The first weeks and months were like the movie Groundhog Day. I began each day the same way. Waking. Feeling a free floating anger. Seeing his body on the floor and shuddering in the reality of his death.
Struggling to push myself out of bed. Not wanting to get up. The bed and sleep being the only place and time when I could momentarily forget reality. Sleep became a blessing. A time when the horror of that day did not repeat itself endlessly like a looped bit of video.
Finally shoving myself to get up. Get dressed. Trying to remember to shower. Cleanliness seemed such a small issue the first days against the enormity of what had happened.
Then go downstairs to drink coffee. Eat a little something. Take my meds which seemed foolish because I was not fully sure I wanted to keep on going. In fact it seemed that the only way to stop the same day every day was to end them all.

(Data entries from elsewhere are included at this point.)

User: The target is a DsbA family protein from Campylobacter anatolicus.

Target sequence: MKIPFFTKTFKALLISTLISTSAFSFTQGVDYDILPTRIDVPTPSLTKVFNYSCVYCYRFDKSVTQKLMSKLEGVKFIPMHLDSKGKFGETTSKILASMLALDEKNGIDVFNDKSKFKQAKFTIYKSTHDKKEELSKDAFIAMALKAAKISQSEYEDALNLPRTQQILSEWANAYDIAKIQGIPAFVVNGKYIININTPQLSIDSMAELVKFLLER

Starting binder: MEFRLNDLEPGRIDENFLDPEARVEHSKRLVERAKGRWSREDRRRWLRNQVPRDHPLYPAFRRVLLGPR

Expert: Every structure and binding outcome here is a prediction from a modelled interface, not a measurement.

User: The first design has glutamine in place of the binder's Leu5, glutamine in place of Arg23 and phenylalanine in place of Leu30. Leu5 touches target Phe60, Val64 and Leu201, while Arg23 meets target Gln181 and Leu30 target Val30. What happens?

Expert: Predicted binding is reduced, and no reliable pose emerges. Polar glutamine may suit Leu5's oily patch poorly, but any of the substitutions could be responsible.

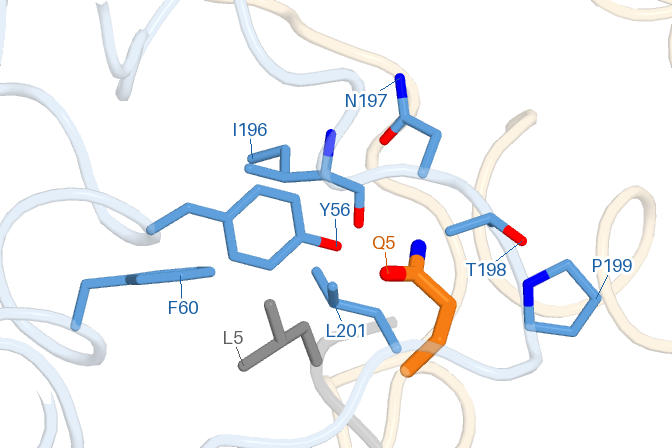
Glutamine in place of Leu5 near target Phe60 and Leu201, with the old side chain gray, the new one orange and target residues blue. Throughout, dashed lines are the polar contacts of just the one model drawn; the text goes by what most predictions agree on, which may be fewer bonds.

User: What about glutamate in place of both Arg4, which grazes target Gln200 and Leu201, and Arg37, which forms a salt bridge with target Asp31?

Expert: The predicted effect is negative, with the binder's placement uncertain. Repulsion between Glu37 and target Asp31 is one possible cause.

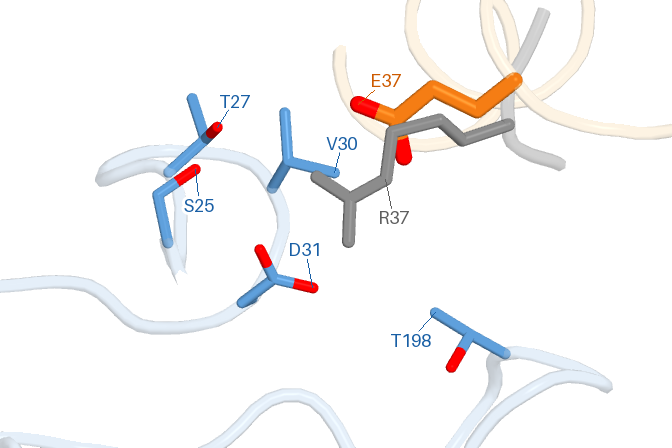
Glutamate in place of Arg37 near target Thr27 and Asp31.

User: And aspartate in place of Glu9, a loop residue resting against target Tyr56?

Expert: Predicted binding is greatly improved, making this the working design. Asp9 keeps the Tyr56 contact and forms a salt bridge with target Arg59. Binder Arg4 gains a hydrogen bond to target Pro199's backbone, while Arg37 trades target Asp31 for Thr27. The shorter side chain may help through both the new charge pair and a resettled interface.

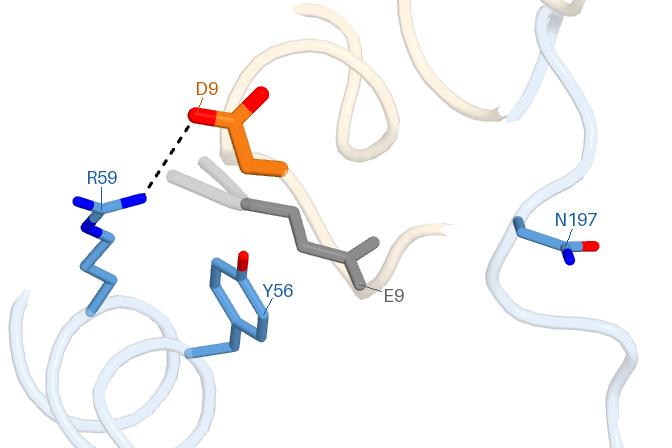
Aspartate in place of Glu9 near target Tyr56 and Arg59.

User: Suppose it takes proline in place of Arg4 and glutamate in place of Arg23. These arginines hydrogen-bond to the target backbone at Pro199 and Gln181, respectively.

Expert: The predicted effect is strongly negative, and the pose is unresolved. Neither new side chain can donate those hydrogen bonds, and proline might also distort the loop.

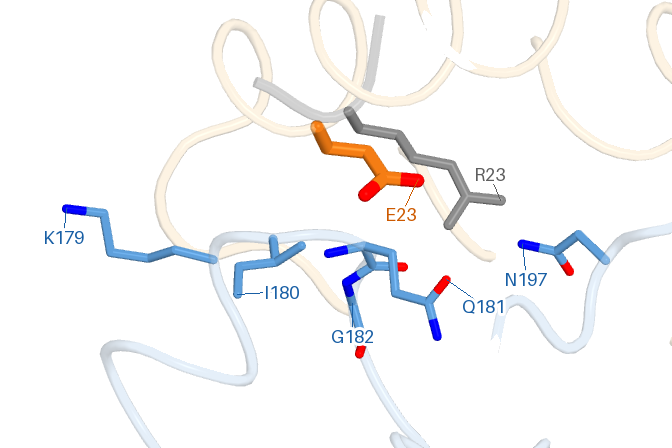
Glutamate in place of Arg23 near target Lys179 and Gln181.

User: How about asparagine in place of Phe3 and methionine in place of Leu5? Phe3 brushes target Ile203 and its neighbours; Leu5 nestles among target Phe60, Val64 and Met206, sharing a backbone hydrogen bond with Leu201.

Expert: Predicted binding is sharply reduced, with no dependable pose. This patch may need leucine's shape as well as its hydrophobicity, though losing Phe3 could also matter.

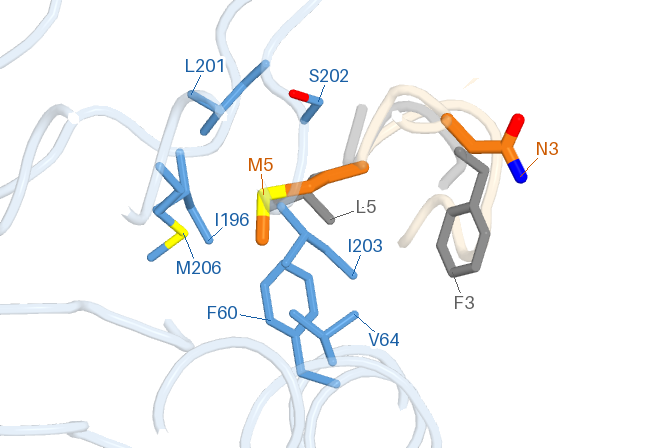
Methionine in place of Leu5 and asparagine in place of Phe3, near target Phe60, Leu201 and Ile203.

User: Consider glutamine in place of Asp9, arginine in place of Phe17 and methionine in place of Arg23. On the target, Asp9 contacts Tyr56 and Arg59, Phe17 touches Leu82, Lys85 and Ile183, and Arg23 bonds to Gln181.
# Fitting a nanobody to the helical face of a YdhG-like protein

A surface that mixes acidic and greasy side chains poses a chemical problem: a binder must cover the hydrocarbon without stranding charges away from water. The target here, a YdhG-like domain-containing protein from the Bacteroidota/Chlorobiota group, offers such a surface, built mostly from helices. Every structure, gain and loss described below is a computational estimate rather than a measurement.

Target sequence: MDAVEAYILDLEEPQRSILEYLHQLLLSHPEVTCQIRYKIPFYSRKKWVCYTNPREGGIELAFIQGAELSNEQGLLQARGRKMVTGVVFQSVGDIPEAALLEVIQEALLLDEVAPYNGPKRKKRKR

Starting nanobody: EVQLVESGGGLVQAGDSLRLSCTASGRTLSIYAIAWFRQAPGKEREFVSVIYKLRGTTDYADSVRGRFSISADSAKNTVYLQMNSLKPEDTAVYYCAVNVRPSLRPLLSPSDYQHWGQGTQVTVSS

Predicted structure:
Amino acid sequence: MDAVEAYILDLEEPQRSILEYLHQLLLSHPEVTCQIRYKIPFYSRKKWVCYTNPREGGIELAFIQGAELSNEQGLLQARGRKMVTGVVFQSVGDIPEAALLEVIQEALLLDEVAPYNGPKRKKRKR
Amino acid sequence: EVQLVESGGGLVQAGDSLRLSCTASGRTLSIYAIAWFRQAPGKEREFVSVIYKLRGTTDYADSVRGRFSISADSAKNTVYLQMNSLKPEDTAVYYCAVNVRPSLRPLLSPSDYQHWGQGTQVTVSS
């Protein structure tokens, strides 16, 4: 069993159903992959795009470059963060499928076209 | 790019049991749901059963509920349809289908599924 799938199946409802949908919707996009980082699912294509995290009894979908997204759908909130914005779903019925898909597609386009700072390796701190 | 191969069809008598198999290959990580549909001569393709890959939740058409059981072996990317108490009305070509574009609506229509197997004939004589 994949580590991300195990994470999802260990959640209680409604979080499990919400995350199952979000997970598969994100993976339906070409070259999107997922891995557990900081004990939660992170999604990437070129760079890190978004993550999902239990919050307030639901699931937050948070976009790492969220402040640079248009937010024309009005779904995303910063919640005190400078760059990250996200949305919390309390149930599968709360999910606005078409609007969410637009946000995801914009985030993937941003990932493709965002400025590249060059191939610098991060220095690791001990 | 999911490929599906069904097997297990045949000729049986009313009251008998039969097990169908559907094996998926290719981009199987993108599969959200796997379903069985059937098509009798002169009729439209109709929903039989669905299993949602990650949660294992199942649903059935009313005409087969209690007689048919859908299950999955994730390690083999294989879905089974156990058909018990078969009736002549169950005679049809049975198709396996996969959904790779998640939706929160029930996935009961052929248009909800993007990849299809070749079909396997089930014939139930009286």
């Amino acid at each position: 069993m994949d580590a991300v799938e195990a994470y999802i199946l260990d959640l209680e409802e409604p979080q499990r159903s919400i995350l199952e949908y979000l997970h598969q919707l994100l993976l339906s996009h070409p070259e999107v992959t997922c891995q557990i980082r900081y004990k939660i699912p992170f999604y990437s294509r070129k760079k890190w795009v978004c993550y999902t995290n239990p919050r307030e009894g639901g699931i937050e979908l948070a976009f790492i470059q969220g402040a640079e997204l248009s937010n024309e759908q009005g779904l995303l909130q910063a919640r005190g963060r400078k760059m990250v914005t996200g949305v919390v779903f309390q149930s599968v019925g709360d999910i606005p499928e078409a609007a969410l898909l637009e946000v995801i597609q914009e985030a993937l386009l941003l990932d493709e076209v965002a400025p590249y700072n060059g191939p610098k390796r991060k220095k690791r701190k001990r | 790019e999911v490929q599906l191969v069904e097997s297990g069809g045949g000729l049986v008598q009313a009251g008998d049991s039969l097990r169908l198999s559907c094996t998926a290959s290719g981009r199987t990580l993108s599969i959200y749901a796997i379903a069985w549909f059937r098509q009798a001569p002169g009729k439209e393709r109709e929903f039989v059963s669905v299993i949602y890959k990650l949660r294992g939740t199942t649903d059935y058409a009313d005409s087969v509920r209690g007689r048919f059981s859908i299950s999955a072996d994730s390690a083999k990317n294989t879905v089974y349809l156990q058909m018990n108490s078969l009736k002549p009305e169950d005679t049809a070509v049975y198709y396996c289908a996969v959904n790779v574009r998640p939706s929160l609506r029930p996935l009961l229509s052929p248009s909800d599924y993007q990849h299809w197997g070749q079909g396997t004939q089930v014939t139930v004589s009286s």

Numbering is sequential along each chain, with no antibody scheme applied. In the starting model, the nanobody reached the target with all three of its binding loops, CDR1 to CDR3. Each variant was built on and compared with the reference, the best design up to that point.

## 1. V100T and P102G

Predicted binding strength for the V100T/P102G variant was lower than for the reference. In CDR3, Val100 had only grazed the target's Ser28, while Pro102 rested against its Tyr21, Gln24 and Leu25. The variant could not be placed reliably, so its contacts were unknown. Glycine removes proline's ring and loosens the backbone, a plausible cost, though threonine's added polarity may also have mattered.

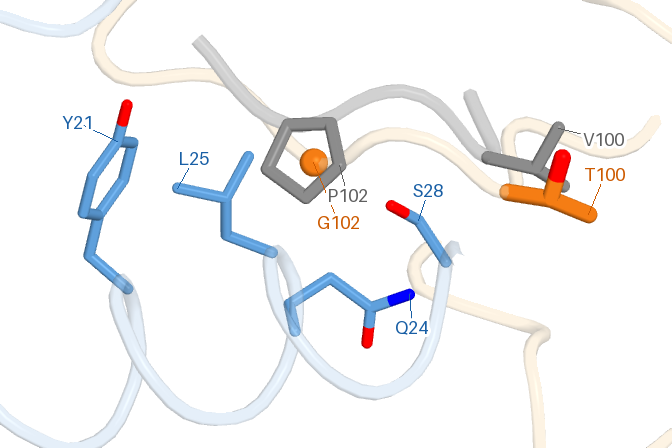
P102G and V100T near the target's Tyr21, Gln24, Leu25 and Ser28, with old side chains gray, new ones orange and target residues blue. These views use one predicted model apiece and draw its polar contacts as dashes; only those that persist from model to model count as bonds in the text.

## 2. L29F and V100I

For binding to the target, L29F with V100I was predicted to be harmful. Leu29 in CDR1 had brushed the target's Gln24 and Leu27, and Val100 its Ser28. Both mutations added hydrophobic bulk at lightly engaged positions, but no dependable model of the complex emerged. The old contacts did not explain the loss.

I would push myself through the day. The first weeks just sitting on the couch trying to get some energy to do something. Not going to work which seemed so pointless now. Especially for people I did not like to work for.
And the day would slip by in people coming over to pay their condolences. Going through the same charade each time. “yes, thanks for asking. I am doing okay” when I wasn’t. They should have known that and not even asked.
What a dumb question. Of course I was not alright. I just lost my son. How the hell do you think I am. I really am?
The finally going back to work. Pushing through the day with the image of my dead son ever-present in my mind. Not needing all the people asking how I was doing and forcing me to claim I was fine when I wanted to scream at them. “How the hell do you think I am doing? My son just died you moron. I am doing horribly and your asking just brings it all back. Thanks for your faux concern.”
But saying “okay considering.” Considering that my leg was just ripped off and I can’t stand on the remaining one all that well.
Making it through the day to go home where now there were not other mourners. Weeks having gone by and people dropping away. Staying away for fear they will get sucked into our grief. That death could be catchy.
Watching TV but not seeing or hearing it. Going to bed finally for some peace. Falling asleep finally after laying there thinking that my son was dead. Gone. Finally sleeping. Waking. The free floating anger at waking and having to face another day. Seeing his body on the floor and shuddering in the reality of his death. Struggling to push myself out of bed. Not wanting to get up… Life as Groundhog Day.